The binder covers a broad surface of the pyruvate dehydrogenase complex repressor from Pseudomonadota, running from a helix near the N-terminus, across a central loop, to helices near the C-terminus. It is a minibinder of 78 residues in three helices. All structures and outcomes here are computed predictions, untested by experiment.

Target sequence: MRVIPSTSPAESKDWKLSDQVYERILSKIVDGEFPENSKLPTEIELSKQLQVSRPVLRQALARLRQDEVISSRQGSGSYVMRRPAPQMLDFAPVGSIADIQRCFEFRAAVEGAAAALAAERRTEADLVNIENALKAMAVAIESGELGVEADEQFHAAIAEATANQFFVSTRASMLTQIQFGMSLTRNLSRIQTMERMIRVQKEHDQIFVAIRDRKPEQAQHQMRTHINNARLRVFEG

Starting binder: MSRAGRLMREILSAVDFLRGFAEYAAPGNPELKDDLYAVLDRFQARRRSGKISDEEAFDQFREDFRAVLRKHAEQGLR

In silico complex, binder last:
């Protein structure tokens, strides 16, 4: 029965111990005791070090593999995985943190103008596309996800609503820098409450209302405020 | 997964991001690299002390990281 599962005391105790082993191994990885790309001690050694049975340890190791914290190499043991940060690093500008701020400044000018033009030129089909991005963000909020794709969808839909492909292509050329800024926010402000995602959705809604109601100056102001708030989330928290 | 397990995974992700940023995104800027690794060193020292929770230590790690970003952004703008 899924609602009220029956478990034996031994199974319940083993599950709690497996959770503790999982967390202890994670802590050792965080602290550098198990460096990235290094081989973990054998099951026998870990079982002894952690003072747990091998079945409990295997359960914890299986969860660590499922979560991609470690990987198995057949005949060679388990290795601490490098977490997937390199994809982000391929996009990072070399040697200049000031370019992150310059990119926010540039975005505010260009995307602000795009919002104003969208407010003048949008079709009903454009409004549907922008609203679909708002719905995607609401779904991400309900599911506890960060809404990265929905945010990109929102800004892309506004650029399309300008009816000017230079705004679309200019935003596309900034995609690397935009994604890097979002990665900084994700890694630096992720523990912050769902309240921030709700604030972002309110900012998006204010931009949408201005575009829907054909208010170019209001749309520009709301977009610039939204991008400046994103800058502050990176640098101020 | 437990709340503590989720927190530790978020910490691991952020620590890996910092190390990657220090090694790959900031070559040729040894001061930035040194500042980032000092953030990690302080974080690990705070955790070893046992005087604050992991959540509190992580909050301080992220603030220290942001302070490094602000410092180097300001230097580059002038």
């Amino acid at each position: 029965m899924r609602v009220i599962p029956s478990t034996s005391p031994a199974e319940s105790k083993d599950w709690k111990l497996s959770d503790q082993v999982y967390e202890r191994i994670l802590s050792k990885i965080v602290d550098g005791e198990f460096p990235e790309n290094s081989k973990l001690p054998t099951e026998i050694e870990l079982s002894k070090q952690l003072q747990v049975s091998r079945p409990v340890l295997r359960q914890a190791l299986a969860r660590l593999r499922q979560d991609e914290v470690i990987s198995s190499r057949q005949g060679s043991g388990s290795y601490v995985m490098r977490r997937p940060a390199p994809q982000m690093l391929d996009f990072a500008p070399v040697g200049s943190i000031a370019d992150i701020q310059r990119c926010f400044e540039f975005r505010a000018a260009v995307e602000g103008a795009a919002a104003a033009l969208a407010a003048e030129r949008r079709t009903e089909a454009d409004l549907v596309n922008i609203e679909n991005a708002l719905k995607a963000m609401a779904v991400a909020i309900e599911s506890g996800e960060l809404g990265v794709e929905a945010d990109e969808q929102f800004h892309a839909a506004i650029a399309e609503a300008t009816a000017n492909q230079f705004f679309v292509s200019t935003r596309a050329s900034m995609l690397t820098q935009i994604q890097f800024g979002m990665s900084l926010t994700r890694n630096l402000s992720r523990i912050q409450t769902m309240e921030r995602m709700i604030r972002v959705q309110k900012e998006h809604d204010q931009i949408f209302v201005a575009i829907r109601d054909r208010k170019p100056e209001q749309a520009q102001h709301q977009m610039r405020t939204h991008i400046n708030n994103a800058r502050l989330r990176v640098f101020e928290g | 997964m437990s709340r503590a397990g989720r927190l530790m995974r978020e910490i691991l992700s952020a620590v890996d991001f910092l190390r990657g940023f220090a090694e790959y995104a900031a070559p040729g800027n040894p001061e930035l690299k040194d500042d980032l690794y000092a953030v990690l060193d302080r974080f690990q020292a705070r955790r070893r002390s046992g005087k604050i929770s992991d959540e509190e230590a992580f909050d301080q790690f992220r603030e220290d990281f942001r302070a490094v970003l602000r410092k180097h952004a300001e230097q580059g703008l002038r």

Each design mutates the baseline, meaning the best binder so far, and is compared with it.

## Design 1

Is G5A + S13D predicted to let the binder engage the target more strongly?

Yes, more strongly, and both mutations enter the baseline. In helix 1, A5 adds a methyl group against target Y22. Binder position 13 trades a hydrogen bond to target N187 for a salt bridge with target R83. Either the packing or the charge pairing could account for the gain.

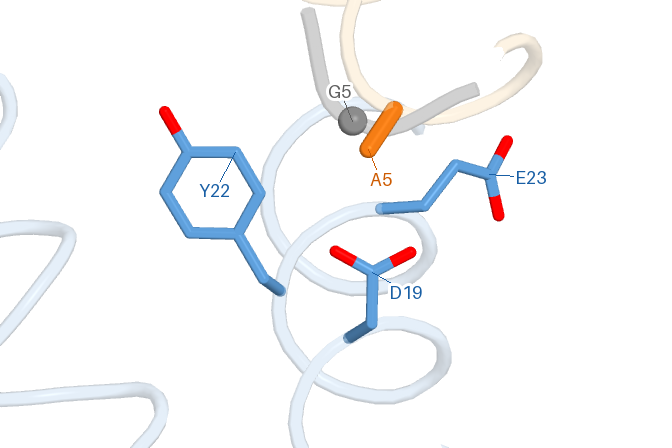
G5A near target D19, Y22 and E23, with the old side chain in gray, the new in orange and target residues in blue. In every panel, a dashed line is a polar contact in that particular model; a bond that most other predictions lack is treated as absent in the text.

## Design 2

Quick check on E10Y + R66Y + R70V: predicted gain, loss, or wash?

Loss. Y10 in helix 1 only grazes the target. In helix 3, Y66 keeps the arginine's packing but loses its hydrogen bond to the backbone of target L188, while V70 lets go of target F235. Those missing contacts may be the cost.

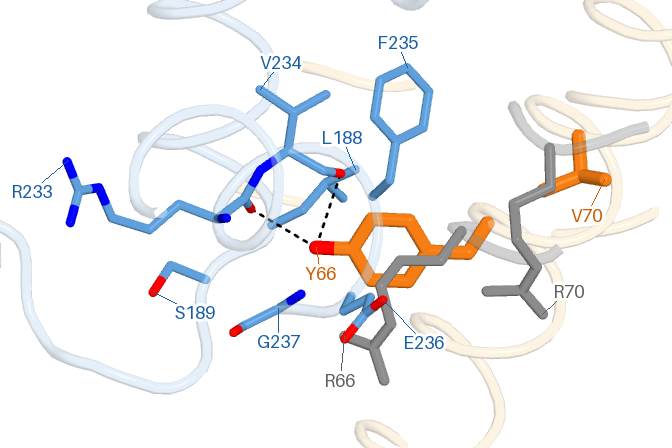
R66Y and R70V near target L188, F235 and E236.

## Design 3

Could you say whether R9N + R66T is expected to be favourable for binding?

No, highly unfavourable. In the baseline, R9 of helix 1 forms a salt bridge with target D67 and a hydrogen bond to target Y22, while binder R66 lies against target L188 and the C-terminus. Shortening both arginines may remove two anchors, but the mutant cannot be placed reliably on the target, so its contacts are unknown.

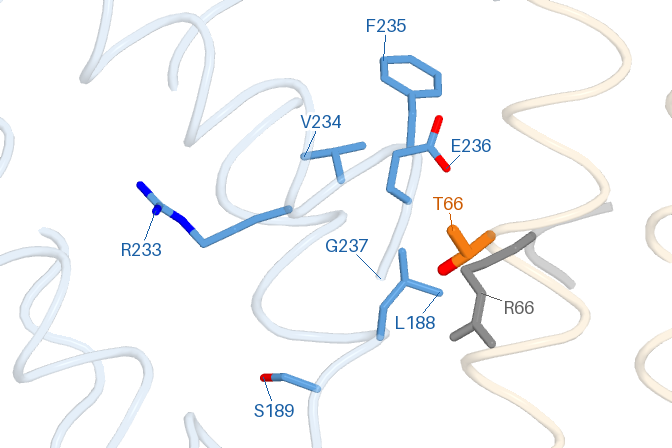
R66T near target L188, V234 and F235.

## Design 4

________________________

Aim of the task: Please write out, exactly, every line from the line with "Loss. Y10 in" through the final line of the data above, leaving out pictures.

Answer to the exercise:
Loss. Y10 in helix 1 only grazes the target. In helix 3, Y66 keeps the arginine's packing but loses its hydrogen bond to the backbone of target L188, while V70 lets go of target F235. Those missing contacts may be the cost.

R66Y and R70V near target L188, F235 and E236.

## Design 3

Could you say whether R9N + R66T is expected to be favourable for binding?

No, highly unfavourable. In the baseline, R9 of helix 1 forms a salt bridge with target D67 and a hydrogen bond to target Y22, while binder R66 lies against target L188 and the C-terminus. Shortening both arginines may remove two anchors, but the mutant cannot be placed reliably on the target, so its contacts are unknown.

R66T near target L188, V234 and F235.

## Design 4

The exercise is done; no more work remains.